**PROBLEM TO WORK ON:**
Lines of the data that contain the word "cannot" are the ones to copy.

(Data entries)

____

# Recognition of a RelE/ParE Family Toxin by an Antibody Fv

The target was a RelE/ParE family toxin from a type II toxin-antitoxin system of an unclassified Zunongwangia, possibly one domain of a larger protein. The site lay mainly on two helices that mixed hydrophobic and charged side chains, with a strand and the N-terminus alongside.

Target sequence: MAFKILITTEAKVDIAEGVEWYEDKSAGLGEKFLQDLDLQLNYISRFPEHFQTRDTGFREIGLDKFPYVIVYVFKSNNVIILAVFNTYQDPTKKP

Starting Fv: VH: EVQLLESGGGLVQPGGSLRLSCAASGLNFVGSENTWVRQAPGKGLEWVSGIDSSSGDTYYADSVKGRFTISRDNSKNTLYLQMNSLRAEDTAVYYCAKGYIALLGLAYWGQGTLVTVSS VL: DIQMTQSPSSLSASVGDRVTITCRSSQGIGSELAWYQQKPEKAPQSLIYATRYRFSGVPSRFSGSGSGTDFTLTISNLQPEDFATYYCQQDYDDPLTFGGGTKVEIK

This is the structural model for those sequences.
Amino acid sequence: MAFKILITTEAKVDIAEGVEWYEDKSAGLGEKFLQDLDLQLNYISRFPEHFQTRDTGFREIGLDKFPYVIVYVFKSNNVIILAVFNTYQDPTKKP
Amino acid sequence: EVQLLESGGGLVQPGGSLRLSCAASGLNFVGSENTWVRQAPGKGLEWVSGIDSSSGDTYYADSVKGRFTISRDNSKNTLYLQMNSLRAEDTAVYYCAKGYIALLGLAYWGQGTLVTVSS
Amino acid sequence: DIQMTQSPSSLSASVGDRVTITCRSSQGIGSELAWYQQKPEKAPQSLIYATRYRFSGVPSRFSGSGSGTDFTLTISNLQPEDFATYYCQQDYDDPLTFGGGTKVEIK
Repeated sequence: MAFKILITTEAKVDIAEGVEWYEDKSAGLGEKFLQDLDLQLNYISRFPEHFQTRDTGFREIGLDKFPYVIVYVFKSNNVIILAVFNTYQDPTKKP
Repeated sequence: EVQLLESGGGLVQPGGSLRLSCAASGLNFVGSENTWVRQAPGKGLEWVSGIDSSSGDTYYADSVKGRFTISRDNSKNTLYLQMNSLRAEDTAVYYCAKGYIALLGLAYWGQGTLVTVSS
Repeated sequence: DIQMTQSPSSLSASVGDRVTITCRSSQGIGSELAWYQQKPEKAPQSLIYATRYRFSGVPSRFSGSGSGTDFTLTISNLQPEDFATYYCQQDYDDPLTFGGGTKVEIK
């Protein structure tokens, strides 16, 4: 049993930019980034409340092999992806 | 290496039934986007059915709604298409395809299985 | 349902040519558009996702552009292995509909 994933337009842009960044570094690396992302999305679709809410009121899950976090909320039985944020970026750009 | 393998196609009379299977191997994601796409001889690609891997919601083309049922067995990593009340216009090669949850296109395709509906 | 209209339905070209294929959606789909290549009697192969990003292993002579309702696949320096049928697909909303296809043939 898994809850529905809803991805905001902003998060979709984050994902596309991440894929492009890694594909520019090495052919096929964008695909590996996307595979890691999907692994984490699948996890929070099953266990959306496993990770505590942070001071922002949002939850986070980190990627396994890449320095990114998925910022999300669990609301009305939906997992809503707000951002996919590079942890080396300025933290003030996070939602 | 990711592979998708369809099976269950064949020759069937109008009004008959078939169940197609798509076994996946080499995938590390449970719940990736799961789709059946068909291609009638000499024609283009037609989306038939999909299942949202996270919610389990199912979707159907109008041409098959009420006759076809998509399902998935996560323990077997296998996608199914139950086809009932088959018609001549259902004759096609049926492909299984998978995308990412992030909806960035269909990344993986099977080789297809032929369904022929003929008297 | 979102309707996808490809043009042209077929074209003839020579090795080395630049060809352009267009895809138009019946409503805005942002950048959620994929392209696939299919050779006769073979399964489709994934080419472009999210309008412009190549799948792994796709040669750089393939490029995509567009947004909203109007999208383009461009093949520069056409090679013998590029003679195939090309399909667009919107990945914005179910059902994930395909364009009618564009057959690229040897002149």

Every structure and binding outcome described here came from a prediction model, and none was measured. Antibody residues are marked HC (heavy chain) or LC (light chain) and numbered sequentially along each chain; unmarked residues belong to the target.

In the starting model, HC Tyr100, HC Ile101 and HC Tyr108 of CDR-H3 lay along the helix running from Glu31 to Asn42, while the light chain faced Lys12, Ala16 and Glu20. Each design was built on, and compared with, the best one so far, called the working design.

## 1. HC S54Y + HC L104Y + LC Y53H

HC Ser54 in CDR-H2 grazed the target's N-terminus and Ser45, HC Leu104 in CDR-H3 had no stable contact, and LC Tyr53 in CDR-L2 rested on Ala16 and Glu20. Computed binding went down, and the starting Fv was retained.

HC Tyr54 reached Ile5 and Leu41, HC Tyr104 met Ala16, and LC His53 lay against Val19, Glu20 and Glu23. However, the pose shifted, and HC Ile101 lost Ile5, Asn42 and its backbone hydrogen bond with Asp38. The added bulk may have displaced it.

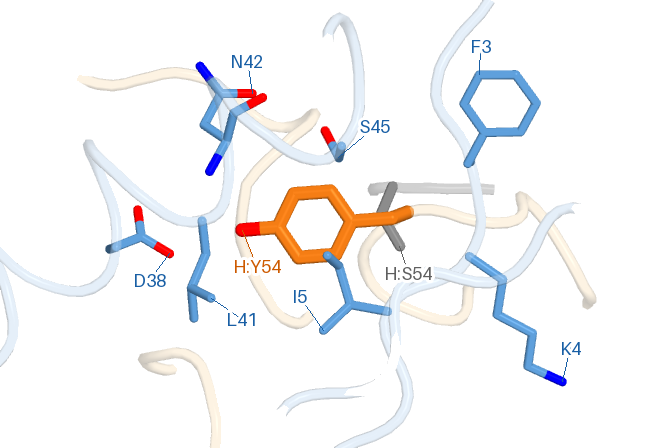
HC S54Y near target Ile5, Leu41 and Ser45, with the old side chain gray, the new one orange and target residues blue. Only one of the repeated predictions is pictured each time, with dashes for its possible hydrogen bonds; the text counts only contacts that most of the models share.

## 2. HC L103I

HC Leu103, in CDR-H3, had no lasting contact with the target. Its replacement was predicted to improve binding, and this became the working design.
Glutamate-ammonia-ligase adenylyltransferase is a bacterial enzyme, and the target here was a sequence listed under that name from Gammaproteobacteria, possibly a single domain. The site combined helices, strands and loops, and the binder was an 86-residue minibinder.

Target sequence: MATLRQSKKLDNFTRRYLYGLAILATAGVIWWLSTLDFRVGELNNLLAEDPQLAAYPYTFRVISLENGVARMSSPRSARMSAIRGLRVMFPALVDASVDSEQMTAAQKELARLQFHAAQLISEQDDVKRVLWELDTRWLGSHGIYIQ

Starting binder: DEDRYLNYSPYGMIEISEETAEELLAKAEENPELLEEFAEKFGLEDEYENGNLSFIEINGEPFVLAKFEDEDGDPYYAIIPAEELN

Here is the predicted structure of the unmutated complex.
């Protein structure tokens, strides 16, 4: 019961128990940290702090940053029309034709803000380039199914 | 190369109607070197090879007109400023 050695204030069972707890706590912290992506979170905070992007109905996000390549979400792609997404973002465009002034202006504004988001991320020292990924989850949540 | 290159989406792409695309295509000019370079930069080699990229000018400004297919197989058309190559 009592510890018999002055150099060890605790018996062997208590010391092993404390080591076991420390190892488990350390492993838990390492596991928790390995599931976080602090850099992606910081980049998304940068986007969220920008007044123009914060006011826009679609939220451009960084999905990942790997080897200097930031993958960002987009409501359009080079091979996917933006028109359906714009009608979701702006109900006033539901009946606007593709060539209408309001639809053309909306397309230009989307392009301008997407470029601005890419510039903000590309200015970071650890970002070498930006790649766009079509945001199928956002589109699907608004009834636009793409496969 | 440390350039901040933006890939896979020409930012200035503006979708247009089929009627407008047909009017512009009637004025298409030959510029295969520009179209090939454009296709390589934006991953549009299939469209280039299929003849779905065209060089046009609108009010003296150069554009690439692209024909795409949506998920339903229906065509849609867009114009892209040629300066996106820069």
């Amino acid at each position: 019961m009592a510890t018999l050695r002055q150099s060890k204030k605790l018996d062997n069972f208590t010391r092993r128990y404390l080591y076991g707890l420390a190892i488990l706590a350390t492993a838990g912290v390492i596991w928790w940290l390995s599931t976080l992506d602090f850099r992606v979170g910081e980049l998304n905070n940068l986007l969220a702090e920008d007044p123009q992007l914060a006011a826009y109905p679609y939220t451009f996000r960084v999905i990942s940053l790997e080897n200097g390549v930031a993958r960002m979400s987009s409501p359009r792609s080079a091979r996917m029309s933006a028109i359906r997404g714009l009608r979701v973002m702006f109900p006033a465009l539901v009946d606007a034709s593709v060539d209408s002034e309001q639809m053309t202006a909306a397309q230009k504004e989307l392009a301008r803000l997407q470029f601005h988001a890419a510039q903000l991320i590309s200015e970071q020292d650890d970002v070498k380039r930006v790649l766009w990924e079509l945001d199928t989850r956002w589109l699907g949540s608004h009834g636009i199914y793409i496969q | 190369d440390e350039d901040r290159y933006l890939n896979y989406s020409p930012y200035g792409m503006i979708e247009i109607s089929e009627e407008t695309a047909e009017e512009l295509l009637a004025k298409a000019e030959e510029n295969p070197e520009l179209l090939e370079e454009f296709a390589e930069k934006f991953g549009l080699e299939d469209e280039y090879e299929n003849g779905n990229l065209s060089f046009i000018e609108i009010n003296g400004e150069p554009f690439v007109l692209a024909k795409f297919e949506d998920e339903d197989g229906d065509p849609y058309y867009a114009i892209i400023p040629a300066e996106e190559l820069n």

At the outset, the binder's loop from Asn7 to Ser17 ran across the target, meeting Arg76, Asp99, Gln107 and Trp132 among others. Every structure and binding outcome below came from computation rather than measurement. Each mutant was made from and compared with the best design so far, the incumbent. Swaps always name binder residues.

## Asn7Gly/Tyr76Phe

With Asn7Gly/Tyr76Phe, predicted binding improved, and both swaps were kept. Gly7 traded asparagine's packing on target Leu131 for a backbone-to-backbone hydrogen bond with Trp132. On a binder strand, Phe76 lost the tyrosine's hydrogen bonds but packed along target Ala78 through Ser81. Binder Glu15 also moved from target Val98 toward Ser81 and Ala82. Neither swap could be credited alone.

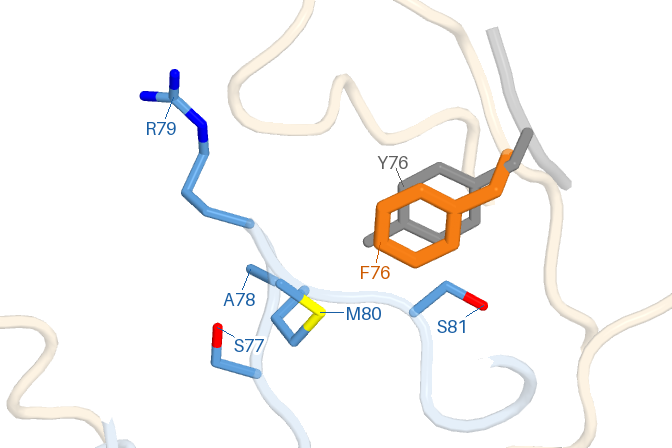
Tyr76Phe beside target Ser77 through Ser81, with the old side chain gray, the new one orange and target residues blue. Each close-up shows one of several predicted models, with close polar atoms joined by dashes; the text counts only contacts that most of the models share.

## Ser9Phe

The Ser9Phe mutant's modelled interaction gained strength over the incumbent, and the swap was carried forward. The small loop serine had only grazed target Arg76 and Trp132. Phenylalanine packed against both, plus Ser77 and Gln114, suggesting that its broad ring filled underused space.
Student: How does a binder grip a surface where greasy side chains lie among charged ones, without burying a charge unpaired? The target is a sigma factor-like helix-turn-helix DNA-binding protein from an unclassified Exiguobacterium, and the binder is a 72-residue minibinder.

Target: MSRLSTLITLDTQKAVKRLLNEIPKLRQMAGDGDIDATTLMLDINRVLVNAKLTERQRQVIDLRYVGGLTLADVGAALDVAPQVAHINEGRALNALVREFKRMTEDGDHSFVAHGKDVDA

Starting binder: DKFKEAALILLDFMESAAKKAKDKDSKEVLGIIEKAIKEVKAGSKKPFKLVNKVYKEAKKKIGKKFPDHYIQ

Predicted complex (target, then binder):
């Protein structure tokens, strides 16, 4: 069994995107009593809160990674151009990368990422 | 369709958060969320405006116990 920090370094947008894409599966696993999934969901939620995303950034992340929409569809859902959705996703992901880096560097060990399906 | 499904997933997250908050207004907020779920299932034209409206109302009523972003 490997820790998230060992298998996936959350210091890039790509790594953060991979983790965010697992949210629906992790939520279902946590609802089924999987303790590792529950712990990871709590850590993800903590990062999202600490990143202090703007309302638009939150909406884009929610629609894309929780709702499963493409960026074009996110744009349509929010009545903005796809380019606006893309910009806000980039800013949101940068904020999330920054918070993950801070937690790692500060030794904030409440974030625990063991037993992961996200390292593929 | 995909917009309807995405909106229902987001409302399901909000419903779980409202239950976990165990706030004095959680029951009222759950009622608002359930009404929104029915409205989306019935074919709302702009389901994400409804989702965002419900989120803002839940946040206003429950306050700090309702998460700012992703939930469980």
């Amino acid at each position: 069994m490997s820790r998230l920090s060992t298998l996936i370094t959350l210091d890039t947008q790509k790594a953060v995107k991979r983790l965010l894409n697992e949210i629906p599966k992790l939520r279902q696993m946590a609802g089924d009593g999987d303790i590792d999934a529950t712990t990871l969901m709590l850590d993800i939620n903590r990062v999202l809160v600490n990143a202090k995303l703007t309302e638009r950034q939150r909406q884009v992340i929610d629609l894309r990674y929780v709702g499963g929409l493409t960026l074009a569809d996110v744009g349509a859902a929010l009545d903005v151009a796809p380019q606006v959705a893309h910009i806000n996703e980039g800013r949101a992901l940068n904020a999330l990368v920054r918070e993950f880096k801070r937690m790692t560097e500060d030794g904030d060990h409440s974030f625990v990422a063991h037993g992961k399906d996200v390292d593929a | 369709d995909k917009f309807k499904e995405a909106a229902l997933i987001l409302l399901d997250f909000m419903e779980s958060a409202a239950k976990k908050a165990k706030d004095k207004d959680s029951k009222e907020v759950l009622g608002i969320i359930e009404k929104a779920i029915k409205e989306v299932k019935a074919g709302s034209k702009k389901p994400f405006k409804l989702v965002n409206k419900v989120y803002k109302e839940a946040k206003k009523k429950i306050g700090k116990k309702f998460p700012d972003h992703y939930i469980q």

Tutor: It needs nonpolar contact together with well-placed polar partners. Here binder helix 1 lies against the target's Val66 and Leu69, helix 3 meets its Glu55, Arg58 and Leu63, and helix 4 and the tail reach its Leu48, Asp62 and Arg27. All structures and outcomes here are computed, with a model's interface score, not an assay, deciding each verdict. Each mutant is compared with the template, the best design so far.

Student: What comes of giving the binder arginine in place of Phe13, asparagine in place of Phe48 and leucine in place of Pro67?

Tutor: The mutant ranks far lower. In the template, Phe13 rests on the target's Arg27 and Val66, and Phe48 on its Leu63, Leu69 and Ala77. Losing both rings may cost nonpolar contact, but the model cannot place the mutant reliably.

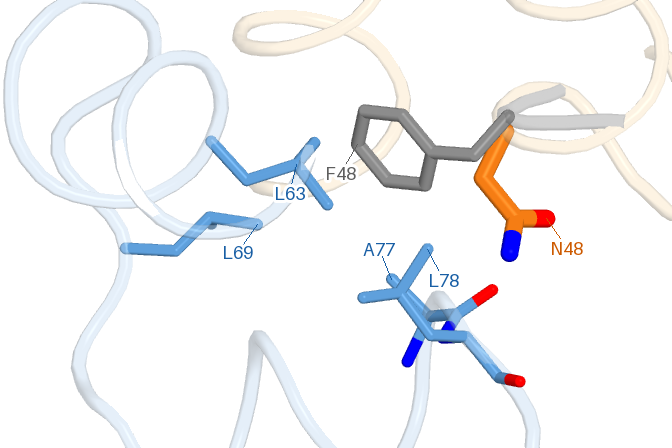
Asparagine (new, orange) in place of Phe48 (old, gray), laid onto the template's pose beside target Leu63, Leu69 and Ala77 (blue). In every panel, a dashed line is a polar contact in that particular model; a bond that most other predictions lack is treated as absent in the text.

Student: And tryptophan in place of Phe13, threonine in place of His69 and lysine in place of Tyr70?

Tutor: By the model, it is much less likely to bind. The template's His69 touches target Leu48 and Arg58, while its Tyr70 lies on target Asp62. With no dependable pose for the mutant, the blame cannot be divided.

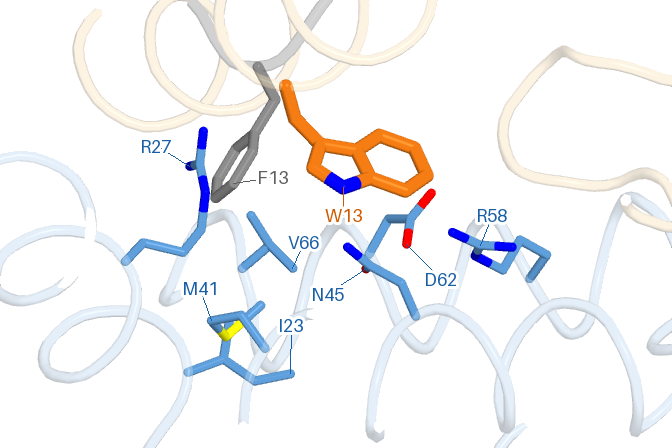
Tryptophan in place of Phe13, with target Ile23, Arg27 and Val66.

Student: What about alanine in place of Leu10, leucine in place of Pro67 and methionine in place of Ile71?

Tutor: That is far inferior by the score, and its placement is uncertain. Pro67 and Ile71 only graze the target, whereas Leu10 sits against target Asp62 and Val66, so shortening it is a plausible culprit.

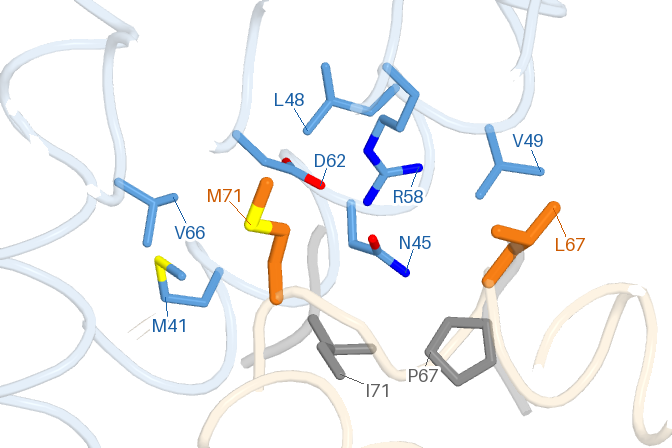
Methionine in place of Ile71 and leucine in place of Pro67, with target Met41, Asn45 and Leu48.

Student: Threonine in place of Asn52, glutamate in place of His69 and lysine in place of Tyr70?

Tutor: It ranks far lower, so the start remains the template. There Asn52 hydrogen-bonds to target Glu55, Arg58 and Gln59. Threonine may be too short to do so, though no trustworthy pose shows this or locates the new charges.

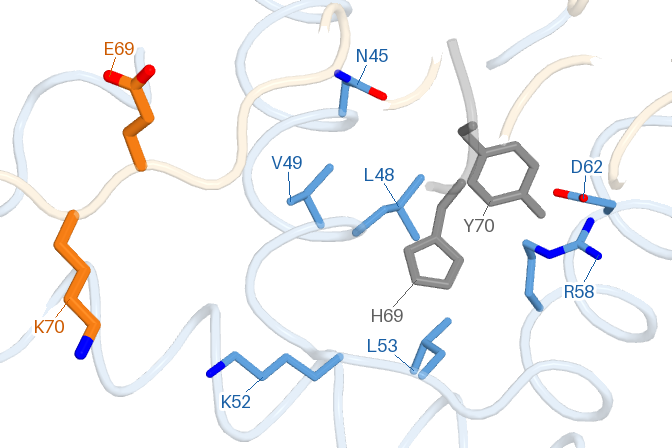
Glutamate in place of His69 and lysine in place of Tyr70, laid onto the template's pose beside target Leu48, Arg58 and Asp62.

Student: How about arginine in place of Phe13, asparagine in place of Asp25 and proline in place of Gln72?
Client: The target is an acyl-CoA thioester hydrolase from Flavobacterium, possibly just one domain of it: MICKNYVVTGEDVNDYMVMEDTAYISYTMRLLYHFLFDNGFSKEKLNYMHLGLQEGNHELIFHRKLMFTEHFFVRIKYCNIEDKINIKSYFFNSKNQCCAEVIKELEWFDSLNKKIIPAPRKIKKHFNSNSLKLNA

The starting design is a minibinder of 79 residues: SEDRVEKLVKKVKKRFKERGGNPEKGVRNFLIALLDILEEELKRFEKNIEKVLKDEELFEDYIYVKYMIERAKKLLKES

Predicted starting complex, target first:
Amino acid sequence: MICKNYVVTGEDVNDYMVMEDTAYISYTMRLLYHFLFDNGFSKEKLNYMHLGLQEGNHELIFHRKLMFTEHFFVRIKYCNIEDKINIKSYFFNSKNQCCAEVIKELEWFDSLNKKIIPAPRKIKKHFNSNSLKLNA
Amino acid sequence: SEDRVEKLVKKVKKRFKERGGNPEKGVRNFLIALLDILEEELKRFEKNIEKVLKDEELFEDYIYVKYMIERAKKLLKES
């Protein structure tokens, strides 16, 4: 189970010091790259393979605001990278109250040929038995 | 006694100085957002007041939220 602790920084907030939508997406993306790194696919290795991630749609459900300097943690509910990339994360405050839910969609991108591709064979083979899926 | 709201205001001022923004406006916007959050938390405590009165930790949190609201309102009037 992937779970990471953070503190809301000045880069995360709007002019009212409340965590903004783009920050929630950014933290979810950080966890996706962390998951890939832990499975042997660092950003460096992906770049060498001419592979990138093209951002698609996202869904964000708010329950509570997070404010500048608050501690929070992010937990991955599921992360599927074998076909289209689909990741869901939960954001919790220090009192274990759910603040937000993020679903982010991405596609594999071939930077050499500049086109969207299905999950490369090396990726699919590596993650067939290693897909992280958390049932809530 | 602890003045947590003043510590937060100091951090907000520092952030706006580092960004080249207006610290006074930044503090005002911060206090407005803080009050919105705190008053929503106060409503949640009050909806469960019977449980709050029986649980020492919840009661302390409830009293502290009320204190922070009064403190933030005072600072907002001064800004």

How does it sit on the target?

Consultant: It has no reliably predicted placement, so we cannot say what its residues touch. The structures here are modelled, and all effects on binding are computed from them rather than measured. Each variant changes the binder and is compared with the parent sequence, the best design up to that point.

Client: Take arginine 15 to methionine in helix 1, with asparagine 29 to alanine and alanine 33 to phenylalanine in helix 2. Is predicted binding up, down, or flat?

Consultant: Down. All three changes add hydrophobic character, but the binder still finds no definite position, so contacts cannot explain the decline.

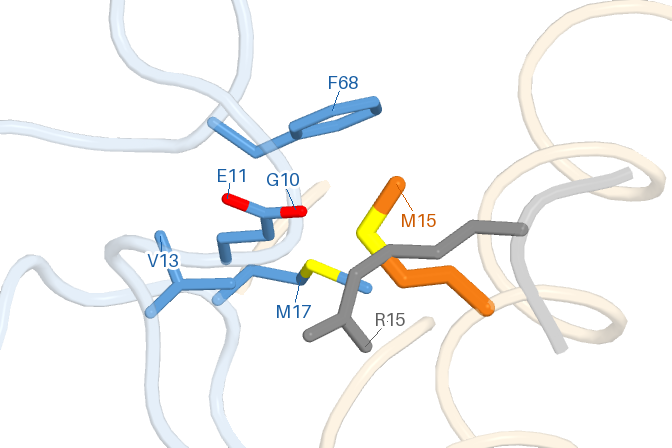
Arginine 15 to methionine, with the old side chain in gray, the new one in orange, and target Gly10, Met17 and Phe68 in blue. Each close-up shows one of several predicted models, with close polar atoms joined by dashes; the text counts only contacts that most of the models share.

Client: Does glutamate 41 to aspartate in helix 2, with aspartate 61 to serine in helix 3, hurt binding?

____

**PROBLEM SOLUTION:**
Tutor: The mutant ranks far lower. In the template, Phe13 rests on the target's Arg27 and Val66, and Phe48 on its Leu63, Leu69 and Ala77. Losing both rings may cost nonpolar contact, but the model cannot place the mutant reliably.
Tutor: By the model, it is much less likely to bind. The template's His69 touches target Leu48 and Arg58, while its Tyr70 lies on target Asp62. With no dependable pose for the mutant, the blame cannot be divided.
Consultant: It has no reliably predicted placement, so we cannot say what its residues touch. The structures here are modelled, and all effects on binding are computed from them rather than measured. Each variant changes the binder and is compared with the parent sequence, the best design up to that point.
Consultant: Down. All three changes add hydrophobic character, but the binder still finds no definite position, so contacts cannot explain the decline.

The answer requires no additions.